Pracownia Elektrofizjologii i Stymulacji Serca wyposażona w salę hybrydową
Pracownia posiada także salę hybrydową, w której będą wykonywane bardziej złożone zabiegi i procedury. Będą w niej przeprowadzane między innymi zabiegi ablacji, polegające na znalezieniu i unieszkodliwieniu tkanek serca, odpowiedzialnych za nieprawidłowe przewodzenie impulsów elektrycznych. Sala będzie wykorzystywana także do leczenia powikłań zabiegów elektroterapii, na przykład do usuwania elektrod czy całych urządzeń wszczepialnych u pacjentów, u których doszło do infekcji lub uszkodzenia tych układów. “Tego typu zabiegi muszą być przeprowadzone w odpowiednim zabezpieczeniu. Dotychczas przeprowadzaliśmy je w Klinice Kardiochirurgii. Konieczność przenoszenia pacjenta oczekującego na zabieg do innej kliniki może wiązać się z niepotrzebnym stresem chorego, dlatego nowa pracownia i lepsze warunki, jakie możemy zaoferować naszym pacjentom, cieszą nas tym bardziej” – mówi prof. Zbigniew Kalarus, kierownik I Katedry i Oddziału Klinicznego Kardiologii, Wrodzonych Wad Serca i Elektroterapii SCCS w Zabrzu.
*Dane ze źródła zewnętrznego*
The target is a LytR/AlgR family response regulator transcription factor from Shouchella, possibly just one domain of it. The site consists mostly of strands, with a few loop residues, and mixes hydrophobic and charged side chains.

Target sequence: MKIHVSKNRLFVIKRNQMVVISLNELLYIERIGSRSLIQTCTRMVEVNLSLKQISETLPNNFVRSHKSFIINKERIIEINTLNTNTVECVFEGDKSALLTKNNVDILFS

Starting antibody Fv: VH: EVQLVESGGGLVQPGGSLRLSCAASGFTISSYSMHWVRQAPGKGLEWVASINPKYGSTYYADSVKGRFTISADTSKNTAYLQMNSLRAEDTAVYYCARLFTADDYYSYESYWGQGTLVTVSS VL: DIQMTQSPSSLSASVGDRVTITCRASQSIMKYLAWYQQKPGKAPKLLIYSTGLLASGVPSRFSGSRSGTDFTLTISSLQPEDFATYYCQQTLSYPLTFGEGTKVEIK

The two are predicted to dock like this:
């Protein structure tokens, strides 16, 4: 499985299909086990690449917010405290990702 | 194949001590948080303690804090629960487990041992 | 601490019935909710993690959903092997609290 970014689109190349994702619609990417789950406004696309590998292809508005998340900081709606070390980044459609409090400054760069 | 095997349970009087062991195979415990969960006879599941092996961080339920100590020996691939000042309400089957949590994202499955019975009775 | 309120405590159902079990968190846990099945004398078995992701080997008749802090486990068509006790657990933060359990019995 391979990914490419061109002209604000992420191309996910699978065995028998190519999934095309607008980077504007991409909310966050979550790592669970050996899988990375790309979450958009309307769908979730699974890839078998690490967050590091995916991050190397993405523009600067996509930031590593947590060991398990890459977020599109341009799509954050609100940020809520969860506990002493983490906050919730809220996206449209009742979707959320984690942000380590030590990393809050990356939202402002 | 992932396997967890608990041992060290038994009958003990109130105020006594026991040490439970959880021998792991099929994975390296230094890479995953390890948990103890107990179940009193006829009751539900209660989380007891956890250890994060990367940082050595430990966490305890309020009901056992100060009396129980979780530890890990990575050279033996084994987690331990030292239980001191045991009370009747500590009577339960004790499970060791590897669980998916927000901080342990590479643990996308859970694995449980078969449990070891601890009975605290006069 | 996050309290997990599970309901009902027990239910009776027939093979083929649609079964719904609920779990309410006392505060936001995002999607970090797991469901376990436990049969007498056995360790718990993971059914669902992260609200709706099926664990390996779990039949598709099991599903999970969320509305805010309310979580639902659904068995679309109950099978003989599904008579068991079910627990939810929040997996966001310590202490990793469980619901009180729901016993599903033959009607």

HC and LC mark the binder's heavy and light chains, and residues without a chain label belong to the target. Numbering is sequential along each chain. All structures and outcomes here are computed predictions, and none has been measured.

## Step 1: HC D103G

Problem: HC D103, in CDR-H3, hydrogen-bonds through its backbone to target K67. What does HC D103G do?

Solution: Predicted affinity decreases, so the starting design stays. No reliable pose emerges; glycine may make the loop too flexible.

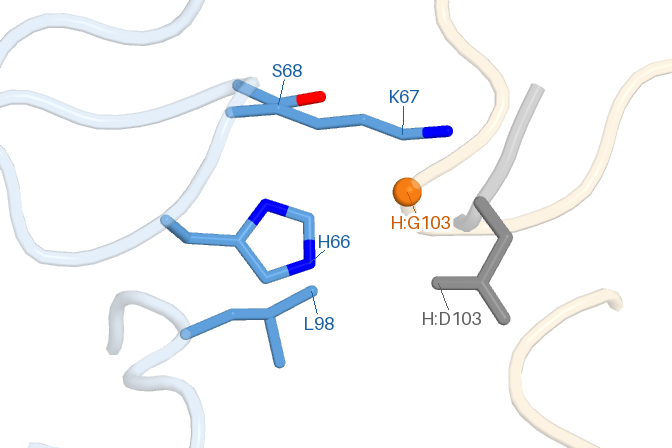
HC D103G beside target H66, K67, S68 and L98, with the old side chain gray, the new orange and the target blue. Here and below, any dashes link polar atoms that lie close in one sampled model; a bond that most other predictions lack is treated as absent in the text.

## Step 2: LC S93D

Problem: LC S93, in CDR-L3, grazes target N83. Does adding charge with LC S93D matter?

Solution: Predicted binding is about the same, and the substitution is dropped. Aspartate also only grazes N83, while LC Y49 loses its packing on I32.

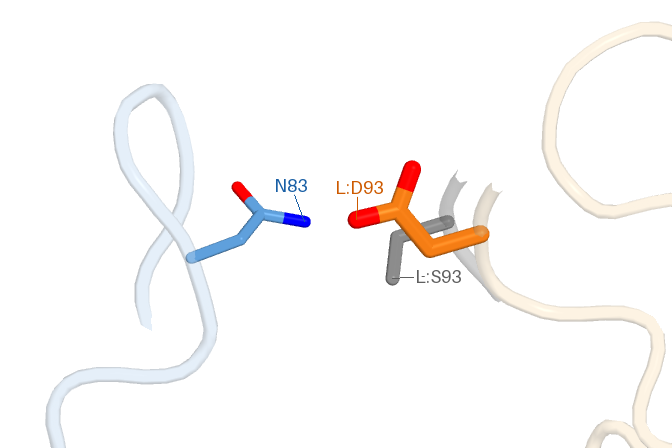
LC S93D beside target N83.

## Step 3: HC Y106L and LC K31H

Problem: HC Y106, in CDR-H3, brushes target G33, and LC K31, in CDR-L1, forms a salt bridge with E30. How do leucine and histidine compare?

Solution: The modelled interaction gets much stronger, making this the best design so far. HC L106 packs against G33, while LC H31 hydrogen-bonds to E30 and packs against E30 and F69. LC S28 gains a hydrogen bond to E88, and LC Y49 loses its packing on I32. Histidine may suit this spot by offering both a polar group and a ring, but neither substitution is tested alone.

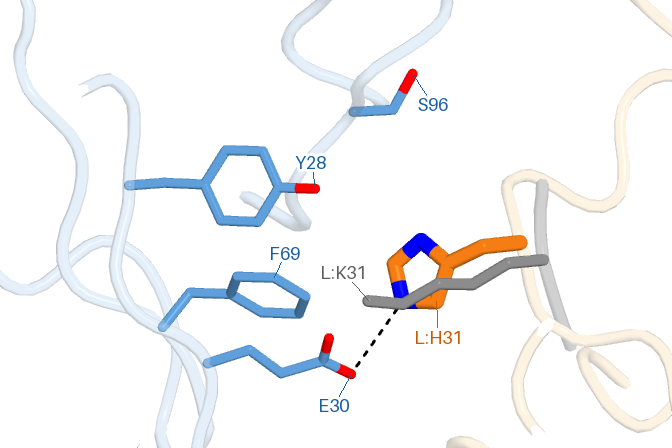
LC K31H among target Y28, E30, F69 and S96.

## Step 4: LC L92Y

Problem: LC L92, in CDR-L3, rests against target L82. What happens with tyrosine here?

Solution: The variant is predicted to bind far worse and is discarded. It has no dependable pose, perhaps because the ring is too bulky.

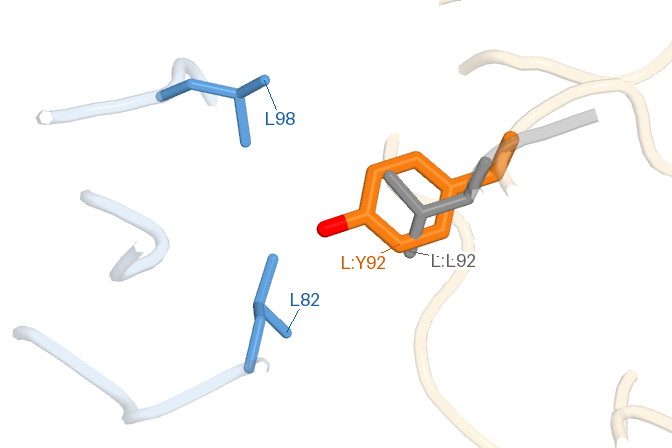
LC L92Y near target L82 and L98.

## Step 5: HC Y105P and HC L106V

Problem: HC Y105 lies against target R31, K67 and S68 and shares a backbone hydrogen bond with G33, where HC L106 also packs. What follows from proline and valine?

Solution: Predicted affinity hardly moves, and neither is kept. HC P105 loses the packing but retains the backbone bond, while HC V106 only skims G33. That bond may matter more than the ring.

Uczestniczący w uroczystym otwarciu pracowni minister Łukasz Szumowski podkreślał, że epidemia migotania przedsionków i związane z nią udary niedokrwienne mózgu to wciąż duże wyzwanie zdrowotne i społeczne, tym większe im mocniej starzeje się społeczeństwo. “Rozwiązaniem jest dostarczanie pacjentom sprawdzonych rozwiązań z zakresu nowoczesnej, efektywnej i dostępnej diagnostyki oraz terapii arytmii” – tłumaczył minister zdrowia.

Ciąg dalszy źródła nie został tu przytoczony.